> What this task involves: The reply should repeat all of the data word for word, with no pictures.
== Input data
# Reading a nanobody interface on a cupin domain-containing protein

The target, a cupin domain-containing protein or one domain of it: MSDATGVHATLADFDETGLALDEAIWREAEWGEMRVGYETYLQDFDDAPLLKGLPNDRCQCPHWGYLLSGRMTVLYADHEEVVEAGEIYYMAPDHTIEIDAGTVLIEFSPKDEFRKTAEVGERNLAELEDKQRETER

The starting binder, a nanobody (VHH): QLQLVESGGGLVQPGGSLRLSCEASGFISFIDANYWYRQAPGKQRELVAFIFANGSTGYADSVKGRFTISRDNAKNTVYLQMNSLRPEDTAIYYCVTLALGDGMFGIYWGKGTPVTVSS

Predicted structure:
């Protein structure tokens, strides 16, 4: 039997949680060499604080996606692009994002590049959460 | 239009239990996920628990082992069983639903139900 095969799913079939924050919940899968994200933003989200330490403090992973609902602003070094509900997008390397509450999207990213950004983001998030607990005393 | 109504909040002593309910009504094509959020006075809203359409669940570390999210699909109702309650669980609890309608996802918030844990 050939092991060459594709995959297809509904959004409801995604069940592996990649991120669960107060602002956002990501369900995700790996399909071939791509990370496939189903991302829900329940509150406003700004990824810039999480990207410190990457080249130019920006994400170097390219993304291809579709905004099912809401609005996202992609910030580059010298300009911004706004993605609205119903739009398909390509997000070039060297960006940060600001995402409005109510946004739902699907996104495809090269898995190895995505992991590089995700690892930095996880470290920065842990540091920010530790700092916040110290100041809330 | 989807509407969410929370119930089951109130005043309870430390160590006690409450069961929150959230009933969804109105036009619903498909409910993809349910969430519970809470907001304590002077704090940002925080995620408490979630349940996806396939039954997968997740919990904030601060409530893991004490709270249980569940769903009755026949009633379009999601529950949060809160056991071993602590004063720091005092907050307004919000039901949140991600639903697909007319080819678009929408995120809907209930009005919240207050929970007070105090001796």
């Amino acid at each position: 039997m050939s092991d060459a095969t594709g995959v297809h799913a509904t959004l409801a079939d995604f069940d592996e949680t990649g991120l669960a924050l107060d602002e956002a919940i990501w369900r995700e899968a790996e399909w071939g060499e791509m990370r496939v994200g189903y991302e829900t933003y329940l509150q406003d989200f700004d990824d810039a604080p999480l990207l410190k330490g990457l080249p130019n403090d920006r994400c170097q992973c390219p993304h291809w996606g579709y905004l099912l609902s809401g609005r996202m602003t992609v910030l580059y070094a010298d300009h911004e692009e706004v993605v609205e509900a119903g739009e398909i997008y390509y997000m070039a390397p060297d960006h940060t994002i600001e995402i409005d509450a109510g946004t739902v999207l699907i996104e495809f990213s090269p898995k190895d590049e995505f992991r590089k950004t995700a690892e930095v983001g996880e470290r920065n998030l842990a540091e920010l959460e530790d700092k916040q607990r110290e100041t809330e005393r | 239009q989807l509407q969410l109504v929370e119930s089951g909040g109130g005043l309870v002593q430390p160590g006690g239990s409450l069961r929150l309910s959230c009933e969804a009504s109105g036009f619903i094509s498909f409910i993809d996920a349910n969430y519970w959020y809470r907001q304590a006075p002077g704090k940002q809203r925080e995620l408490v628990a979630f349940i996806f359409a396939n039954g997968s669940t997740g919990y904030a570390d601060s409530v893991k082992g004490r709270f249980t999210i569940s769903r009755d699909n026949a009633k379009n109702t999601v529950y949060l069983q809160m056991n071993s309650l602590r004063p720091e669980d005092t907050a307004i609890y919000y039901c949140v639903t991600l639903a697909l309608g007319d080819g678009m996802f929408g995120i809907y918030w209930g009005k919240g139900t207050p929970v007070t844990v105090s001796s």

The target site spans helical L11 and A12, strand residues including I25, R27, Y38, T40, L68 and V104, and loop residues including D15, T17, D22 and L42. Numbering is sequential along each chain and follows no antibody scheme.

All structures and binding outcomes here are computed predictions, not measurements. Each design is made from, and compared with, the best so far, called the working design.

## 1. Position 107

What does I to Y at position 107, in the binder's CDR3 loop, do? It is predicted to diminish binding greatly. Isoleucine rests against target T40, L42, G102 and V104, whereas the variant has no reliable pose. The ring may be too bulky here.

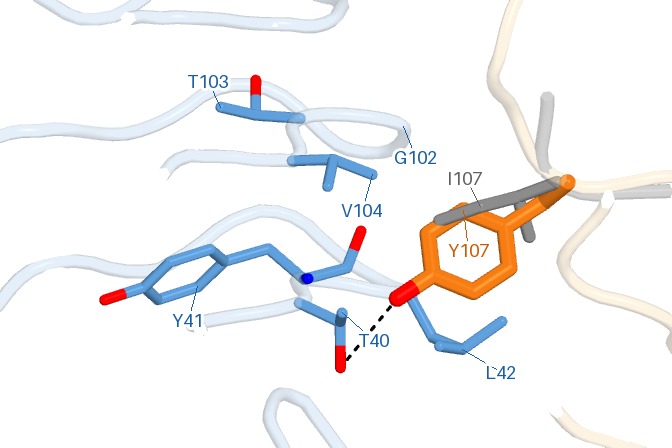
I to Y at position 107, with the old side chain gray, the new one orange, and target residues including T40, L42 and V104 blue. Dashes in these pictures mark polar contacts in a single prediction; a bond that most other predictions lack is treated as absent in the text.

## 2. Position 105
====
> Exercise answer:
# Reading a nanobody interface on a cupin domain-containing protein

The target, a cupin domain-containing protein or one domain of it: MSDATGVHATLADFDETGLALDEAIWREAEWGEMRVGYETYLQDFDDAPLLKGLPNDRCQCPHWGYLLSGRMTVLYADHEEVVEAGEIYYMAPDHTIEIDAGTVLIEFSPKDEFRKTAEVGERNLAELEDKQRETER

The starting binder, a nanobody (VHH): QLQLVESGGGLVQPGGSLRLSCEASGFISFIDANYWYRQAPGKQRELVAFIFANGSTGYADSVKGRFTISRDNAKNTVYLQMNSLRPEDTAIYYCVTLALGDGMFGIYWGKGTPVTVSS

Predicted structure:
């Protein structure tokens, strides 16, 4: 039997949680060499604080996606692009994002590049959460 | 239009239990996920628990082992069983639903139900 095969799913079939924050919940899968994200933003989200330490403090992973609902602003070094509900997008390397509450999207990213950004983001998030607990005393 | 109504909040002593309910009504094509959020006075809203359409669940570390999210699909109702309650669980609890309608996802918030844990 050939092991060459594709995959297809509904959004409801995604069940592996990649991120669960107060602002956002990501369900995700790996399909071939791509990370496939189903991302829900329940509150406003700004990824810039999480990207410190990457080249130019920006994400170097390219993304291809579709905004099912809401609005996202992609910030580059010298300009911004706004993605609205119903739009398909390509997000070039060297960006940060600001995402409005109510946004739902699907996104495809090269898995190895995505992991590089995700690892930095996880470290920065842990540091920010530790700092916040110290100041809330 | 989807509407969410929370119930089951109130005043309870430390160590006690409450069961929150959230009933969804109105036009619903498909409910993809349910969430519970809470907001304590002077704090940002925080995620408490979630349940996806396939039954997968997740919990904030601060409530893991004490709270249980569940769903009755026949009633379009999601529950949060809160056991071993602590004063720091005092907050307004919000039901949140991600639903697909007319080819678009929408995120809907209930009005919240207050929970007070105090001796």
């Amino acid at each position: 039997m050939s092991d060459a095969t594709g995959v297809h799913a509904t959004l409801a079939d995604f069940d592996e949680t990649g991120l669960a924050l107060d602002e956002a919940i990501w369900r995700e899968a790996e399909w071939g060499e791509m990370r496939v994200g189903y991302e829900t933003y329940l509150q406003d989200f700004d990824d810039a604080p999480l990207l410190k330490g990457l080249p130019n403090d920006r994400c170097q992973c390219p993304h291809w996606g579709y905004l099912l609902s809401g609005r996202m602003t992609v910030l580059y070094a010298d300009h911004e692009e706004v993605v609205e509900a119903g739009e398909i997008y390509y997000m070039a390397p060297d960006h940060t994002i600001e995402i409005d509450a109510g946004t739902v999207l699907i996104e495809f990213s090269p898995k190895d590049e995505f992991r590089k950004t995700a690892e930095v983001g996880e470290r920065n998030l842990a540091e920010l959460e530790d700092k916040q607990r110290e100041t809330e005393r | 239009q989807l509407q969410l109504v929370e119930s089951g909040g109130g005043l309870v002593q430390p160590g006690g239990s409450l069961r929150l309910s959230c009933e969804a009504s109105g036009f619903i094509s498909f409910i993809d996920a349910n969430y519970w959020y809470r907001q304590a006075p002077g704090k940002q809203r925080e995620l408490v628990a979630f349940i996806f359409a396939n039954g997968s669940t997740g919990y904030a570390d601060s409530v893991k082992g004490r709270f249980t999210i569940s769903r009755d699909n026949a009633k379009n109702t999601v529950y949060l069983q809160m056991n071993s309650l602590r004063p720091e669980d005092t907050a307004i609890y919000y039901c949140v639903t991600l639903a697909l309608g007319d080819g678009m996802f929408g995120i809907y918030w209930g009005k919240g139900t207050p929970v007070t844990v105090s001796s």

The target site spans helical L11 and A12, strand residues including I25, R27, Y38, T40, L68 and V104, and loop residues including D15, T17, D22 and L42. Numbering is sequential along each chain and follows no antibody scheme.

All structures and binding outcomes here are computed predictions, not measurements. Each design is made from, and compared with, the best so far, called the working design.

## 1. Position 107

What does I to Y at position 107, in the binder's CDR3 loop, do? It is predicted to diminish binding greatly. Isoleucine rests against target T40, L42, G102 and V104, whereas the variant has no reliable pose. The ring may be too bulky here.

I to Y at position 107, with the old side chain gray, the new one orange, and target residues including T40, L42 and V104 blue. Dashes in these pictures mark polar contacts in a single prediction; a bond that most other predictions lack is treated as absent in the text.

## 2. Position 105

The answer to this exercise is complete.